L'ouvrage est pensé comme un chant à la grandeur de Rome et de la vertu des Romains face à l'amoralité des Egyptiens. L'évolution du personnage de Cléopâtre se situe dans le développement d'une morale royale en fréquentant César.
Giulio Cesare est l'opéra italien de Haendel le plus représenté sur les scènes modernes. Oublié pendant près de deux siècles, l'œuvre reparaît pour la première fois à Göttingen en Allemagne en 1922. On prend dès lors, et pour longtemps, l'habitude de tronquer la partition, traduire le livret, couper les da capo (reprise de la première partie d'un air, forme universelle de l'aria dans l'opéra italien durant la majeure partie du XVIIIe siècle), transposer la plupart des rôles masculins pour mieux satisfaire le goût contemporain (baryton pour César et Ptolémée, à l'origine castrats altos...). Une version française voit brièvement le jour en 1935 avec Louise Mancini.

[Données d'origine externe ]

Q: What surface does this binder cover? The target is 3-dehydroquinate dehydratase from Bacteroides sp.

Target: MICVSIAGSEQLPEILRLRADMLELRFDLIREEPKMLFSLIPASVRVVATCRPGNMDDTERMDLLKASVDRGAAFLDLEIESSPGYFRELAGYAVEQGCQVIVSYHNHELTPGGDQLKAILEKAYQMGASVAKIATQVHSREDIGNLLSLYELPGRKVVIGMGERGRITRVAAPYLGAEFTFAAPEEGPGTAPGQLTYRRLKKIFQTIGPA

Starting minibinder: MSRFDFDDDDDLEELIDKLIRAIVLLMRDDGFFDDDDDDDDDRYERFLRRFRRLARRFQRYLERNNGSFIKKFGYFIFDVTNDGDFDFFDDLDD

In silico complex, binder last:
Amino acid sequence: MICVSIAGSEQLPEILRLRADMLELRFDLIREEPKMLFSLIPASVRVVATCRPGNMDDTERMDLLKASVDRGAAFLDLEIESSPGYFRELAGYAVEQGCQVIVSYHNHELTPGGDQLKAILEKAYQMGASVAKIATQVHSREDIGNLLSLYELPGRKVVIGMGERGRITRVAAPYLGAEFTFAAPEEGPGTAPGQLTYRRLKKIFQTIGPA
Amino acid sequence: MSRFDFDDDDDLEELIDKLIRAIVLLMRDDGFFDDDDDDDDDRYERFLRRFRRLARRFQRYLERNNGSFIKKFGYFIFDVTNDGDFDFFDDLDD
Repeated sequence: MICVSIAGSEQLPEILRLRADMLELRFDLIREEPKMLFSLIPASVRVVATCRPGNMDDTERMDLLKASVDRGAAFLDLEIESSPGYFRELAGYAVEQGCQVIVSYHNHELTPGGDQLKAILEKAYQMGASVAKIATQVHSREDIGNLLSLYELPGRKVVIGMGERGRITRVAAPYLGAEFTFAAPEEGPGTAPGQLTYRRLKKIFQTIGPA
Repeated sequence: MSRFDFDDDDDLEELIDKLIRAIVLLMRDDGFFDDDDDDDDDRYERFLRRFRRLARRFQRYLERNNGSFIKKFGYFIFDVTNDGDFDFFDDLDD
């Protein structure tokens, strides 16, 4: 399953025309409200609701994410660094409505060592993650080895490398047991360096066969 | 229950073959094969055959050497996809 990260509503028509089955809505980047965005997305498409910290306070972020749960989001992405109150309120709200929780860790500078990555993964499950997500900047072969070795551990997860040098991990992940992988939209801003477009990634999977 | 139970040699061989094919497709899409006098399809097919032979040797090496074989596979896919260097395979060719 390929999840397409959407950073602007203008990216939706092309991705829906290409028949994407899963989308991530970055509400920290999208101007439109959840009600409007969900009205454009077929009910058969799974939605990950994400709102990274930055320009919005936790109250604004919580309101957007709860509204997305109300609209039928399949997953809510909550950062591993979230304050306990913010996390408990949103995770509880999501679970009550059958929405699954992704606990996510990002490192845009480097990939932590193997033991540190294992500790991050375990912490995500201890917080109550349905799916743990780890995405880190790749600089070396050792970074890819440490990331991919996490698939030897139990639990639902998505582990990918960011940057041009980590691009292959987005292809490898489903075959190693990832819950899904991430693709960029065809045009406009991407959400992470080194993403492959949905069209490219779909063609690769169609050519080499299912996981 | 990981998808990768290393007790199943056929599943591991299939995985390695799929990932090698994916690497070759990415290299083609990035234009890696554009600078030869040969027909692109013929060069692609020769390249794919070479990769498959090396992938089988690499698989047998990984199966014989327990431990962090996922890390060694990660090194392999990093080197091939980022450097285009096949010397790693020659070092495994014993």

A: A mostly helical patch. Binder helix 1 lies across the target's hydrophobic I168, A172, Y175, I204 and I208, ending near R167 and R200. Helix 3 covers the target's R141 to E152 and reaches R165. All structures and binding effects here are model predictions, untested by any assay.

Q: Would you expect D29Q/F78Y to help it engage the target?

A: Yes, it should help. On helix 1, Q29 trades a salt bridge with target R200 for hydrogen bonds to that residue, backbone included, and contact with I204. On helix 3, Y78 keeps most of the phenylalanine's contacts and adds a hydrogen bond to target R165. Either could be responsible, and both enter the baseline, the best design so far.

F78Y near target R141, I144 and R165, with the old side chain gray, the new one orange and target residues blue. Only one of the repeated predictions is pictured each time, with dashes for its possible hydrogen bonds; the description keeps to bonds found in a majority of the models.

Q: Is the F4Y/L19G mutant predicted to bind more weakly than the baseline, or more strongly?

Ce n'est qu'avec le renouveau de la musique baroque vers 1970 que des versions fidèles à la partition de Haendel apparaissent. Parmi celles-ci, le concert donné au festival de Beaune et l'album enregistré en 1991 par René Jacobs avec la mezzo-soprano américaine Jennifer Larmore dans le rôle titre, fait encore autorité. Au sein d'une discographie plus abondante que pour tout autre opera seria, elle fut la première à proposer un texte intégral, non arrangé, non transposé, un orchestre virtuose d'instruments originaux et un climat théâtral fidèle aux intentions supposées des auteurs.
Les principales productions du chef-d'œuvre ont eu lieu à Vienne en 1954 (partition mutilée sous la baguette de Karl Böhm), à Londres en 1963 (première tentative d'un César contralto, et avec la jeune Joan Sutherland en Cléopâtre), à la radio bavaroise en 1965 (version publiée par la suite), à l'ENO de Londres en 1979 avec le César un peu arrangé mais marquant de Janet Baker, aux États-Unis en 1985 puis en Europe (Bruxelles 1988, Nanterre 1990) dans une production moderne et décapante de Peter Sellars qui transportait l'action dans un Moyen-Orient très actuel visité par un Président américain.
En France, l'ouvrage entreprend une carrière plus tardive. Il ne fait son entrée à l'Opéra de Paris qu'en 1987 dans un spectacle facétieux et soigné de Nicholas Hytner sous la direction de Jean-Claude Malgoire (repris par Ivor Bolton en 1997 puis, usant pour la première fois d'instruments originaux, Marc Minkowski en 2002).
La première version intégrale de l'opéra entendue est celle de Peter Sellars en 1990, avec Jeffrey Gall dans le rôle-tire et Lorraine Hunt-Lieberson dans celui de Sextus.
On le voit aussi, la même année 1999, à Bordeaux, à Montpellier (avec Sara Mingardo et Laura Claycomb dans une production allemande de Willy Decker reprise par Christophe Rousset) ; puis en 2007 l'opéra est joué à Nancy (changé en cabaret colonial par Yannis Kokkos, avec Marie-Nicole Lemieux et Ingrid Perruche) et à Lille (accueil du spectacle échevelé de David McVicar créé à Glyndebourne, sous la direction d'Emmanuelle Haïm).